I had to do a little writing, and the girls were amusing themselves (since I am trying to stick to my new-and-improved No TV Rule). And the experts do all say that a hurricaned room is a sign of creative play. So when I checked on them and Skittles had strewn green Easter grass from the kitchen to the living room, I was not upset, but told her she had to pick it up. Skittles, defensively, shouts "I'M DOING IT!"

Baboo, meanwhile, is trying to get my attention to show me how she has written three birthday invitations to her friends (her birthday is June 6). I realize she has taken cards and envelops from the book we brought back from Paris for Skittles (something about Secret Princess Isabelle), written on them and sealed them up, and not only are they not hers, but now I cannot revise them in a way we can use them because she licked and sealed the envelopes. I explain to her, patiently, that these are NOT hers, she really had no right to help herself to them, and would she please not make a big deal about it to Skittles (because now she is starting to get weepy) because that will only set Skittles off.

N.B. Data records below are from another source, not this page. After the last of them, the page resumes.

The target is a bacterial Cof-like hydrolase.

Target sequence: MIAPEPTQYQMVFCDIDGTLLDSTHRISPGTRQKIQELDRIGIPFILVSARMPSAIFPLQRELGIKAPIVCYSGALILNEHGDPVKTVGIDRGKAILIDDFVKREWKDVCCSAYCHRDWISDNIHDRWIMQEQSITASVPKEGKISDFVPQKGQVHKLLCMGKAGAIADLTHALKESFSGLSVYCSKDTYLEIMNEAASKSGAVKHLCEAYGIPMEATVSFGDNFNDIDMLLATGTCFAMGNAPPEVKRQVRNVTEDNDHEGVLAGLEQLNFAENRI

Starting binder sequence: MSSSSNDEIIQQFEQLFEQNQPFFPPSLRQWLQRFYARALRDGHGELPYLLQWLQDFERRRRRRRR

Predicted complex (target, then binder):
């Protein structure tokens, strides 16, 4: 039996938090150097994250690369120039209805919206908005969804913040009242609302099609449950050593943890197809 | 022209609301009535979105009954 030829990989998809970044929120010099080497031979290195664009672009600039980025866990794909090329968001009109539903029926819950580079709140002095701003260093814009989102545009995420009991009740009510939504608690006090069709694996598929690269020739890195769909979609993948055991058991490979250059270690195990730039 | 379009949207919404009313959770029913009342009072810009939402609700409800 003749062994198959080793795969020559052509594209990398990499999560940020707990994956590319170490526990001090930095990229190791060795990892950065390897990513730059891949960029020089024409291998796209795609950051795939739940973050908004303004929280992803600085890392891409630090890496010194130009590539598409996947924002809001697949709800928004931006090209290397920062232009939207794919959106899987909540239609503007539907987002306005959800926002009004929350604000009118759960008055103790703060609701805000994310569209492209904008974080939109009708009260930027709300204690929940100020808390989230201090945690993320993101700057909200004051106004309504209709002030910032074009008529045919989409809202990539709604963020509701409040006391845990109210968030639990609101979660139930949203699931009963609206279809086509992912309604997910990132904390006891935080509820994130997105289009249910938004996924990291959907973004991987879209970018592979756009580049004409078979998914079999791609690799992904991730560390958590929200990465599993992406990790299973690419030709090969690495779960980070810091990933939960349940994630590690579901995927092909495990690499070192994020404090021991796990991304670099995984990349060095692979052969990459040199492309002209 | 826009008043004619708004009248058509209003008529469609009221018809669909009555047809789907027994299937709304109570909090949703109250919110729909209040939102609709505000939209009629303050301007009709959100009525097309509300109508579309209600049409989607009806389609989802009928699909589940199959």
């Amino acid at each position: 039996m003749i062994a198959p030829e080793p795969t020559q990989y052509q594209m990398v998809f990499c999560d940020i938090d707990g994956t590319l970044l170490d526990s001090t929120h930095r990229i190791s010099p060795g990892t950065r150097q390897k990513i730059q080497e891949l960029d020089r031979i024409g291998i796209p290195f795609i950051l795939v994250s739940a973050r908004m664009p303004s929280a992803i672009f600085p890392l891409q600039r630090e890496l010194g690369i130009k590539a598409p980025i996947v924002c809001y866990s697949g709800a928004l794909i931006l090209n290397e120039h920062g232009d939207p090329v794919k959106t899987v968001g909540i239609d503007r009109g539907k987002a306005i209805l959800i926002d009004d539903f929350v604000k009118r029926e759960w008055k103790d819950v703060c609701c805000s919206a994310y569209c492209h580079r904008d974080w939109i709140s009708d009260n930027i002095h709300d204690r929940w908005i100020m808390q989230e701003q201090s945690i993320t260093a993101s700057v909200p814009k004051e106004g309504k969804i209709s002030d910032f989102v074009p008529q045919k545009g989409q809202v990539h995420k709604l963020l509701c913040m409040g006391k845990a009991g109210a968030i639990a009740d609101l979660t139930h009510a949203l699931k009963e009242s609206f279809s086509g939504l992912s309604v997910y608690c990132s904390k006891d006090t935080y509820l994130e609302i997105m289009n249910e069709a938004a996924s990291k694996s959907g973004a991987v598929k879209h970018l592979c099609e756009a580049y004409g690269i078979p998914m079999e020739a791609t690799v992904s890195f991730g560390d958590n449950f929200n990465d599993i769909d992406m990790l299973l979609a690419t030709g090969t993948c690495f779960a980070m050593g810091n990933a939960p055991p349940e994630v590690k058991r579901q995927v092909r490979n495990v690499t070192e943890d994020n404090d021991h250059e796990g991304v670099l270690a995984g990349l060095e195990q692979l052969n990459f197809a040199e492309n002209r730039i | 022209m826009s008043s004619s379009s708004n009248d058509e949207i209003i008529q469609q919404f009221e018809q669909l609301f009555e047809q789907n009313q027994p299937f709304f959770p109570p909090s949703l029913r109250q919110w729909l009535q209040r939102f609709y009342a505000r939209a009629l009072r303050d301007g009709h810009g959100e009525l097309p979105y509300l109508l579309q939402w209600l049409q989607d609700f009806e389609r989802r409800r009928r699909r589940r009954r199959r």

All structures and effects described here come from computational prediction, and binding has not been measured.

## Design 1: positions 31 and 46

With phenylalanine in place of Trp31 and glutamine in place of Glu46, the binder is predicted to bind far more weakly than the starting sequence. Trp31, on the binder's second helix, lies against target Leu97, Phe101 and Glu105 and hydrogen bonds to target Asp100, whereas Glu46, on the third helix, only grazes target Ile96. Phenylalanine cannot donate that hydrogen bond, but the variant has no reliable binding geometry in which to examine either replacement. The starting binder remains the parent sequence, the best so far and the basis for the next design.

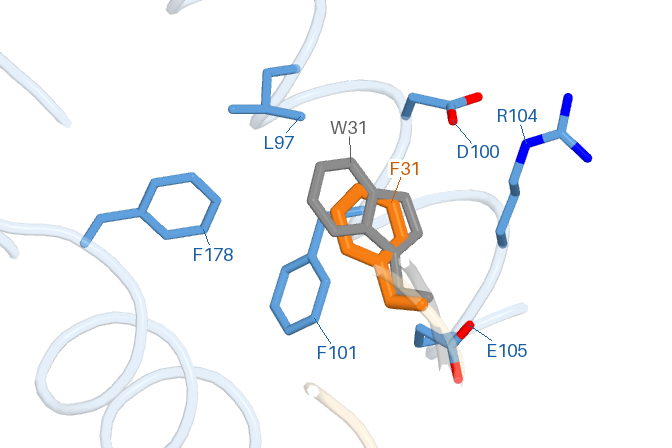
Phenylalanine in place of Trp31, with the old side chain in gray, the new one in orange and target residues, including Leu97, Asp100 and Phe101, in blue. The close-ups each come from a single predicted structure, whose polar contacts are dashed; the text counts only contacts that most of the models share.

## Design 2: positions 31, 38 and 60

I notice that Skittles still has not cleaned up grass. I ask again, nicely.

Then I hear Skittles saying to Baboo, "What do you mean, you're not supposed to tell me?" Summon Baboo for another private chat about the cards. Return to kitchen to see that Skittles is just noodling around. Get impatient and explain to Skittles that no one else is going to clean up her mess: she made it, she must clean it. Skittles shouts at me, "IT'S BORING!"

Skittles is marched off to her room for insubordination, screaming, and Baboo, now nervous that perhaps my wrath will turn on her, begins cleaning up the Easter grass. I tell Skittles to please stay in her room until I am no longer angry with her (which might be when she turns 14 . . .). But now I realize I have not yet started dinner, and it is getting late. Next time I checked, Skittles had signed herself out of her room, and was actually cooperating nicely with her sister to clean up the grass.

Ok, they're not axe murderers. And today it IS funny. But at the time I was not feeling like I was doing my best parenting work. Why can't they be as angelic when they are awake as they are when they are sleeping? Certainly, all is forgiven then.